| Work instruction |
Up to and including the line with "A binder at", reproduce the listing below exactly, beginning at its first line.
+ + + + +
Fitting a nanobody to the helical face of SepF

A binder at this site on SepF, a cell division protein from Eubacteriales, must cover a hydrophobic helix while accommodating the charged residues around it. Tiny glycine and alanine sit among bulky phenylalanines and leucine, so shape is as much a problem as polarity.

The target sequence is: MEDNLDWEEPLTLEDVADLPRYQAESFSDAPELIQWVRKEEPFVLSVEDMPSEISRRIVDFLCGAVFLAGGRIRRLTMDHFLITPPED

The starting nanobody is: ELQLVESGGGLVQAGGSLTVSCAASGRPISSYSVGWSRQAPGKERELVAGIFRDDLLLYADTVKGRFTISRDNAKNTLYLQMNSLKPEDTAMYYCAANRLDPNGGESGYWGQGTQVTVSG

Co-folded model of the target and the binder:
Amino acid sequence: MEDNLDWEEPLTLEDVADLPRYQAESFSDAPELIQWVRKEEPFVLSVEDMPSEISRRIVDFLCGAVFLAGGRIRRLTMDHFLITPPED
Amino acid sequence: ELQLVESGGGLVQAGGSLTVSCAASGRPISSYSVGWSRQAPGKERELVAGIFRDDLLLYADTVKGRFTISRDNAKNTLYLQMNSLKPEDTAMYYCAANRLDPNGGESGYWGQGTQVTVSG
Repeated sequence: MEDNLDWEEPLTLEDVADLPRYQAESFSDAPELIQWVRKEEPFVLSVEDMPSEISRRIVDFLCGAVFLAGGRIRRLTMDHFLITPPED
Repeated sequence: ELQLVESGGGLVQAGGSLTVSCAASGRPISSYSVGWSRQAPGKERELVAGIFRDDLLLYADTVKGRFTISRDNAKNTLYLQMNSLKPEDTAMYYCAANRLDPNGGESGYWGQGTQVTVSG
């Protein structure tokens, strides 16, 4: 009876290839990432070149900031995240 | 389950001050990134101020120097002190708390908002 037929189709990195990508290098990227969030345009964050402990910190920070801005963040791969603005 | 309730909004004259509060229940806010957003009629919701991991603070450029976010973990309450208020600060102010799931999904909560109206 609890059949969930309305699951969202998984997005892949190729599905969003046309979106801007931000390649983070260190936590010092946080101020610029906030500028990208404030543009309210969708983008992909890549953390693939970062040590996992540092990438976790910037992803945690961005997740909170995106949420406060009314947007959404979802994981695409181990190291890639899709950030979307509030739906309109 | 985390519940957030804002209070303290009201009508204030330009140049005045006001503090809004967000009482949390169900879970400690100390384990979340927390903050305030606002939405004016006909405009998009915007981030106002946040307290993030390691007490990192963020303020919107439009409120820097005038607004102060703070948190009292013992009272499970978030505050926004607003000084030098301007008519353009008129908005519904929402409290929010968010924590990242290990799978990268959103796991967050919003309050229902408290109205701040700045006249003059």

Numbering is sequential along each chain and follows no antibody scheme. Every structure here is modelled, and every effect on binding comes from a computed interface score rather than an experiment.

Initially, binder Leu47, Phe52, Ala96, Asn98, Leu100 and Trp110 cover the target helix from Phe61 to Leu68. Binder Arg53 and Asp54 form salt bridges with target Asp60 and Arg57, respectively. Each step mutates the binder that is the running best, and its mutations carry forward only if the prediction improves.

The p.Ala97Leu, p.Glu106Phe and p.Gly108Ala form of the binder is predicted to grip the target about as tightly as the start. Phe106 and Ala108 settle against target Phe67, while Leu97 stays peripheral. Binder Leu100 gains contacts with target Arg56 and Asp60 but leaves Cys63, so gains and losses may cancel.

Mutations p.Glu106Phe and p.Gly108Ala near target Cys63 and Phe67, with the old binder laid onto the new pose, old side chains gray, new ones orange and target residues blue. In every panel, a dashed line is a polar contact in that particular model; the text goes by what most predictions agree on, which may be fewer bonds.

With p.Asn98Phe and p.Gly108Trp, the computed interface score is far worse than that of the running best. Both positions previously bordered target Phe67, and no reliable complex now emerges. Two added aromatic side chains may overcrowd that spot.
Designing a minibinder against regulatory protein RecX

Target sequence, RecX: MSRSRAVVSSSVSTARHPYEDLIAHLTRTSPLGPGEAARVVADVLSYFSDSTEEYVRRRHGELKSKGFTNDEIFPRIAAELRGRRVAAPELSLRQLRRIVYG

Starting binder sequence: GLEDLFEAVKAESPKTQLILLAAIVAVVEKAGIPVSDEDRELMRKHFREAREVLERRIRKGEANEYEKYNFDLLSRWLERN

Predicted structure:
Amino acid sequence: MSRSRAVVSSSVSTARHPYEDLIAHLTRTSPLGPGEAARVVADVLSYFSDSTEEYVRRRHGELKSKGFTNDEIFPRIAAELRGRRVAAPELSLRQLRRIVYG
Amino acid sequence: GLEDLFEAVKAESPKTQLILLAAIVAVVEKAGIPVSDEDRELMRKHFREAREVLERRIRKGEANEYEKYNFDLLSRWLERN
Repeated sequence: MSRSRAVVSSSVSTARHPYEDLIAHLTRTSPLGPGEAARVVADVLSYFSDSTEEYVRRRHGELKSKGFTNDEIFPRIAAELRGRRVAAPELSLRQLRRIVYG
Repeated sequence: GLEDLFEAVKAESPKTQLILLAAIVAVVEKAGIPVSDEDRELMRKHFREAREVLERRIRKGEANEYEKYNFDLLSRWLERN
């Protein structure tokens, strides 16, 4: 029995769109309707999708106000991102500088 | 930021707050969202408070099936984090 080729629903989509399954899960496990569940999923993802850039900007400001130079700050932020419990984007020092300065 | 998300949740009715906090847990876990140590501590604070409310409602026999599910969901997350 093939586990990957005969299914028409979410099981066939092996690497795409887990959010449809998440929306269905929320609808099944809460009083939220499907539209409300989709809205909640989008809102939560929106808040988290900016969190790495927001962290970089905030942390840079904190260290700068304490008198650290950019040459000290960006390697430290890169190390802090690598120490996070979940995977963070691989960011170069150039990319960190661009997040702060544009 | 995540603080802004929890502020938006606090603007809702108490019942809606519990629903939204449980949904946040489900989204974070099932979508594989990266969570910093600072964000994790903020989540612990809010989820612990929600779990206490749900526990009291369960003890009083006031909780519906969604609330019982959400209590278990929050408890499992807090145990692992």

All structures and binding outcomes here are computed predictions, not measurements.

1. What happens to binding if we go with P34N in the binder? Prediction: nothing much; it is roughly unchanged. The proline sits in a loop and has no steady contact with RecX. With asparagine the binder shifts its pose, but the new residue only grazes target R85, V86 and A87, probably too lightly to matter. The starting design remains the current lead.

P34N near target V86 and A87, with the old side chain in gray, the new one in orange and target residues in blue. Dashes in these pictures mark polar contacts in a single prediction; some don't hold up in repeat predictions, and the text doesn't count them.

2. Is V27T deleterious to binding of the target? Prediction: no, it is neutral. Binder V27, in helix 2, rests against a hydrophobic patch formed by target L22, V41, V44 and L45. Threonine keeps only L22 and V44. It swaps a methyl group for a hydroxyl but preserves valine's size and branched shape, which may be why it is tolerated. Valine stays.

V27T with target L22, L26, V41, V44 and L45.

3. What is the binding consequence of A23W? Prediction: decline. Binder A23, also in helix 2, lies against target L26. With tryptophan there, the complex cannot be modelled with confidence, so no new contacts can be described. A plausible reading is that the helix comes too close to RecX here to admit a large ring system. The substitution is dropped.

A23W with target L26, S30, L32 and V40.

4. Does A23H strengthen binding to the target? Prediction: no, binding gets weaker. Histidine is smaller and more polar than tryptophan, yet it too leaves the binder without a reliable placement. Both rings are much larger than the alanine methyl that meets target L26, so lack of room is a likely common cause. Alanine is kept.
+ + + + +
| Answer to the problem |
Fitting a nanobody to the helical face of SepF

A binder at this site on SepF, a cell division protein from Eubacteriales, must cover a hydrophobic helix while accommodating the charged residues around it. Tiny glycine and alanine sit among bulky phenylalanines and leucine, so shape is as much a problem as polarity.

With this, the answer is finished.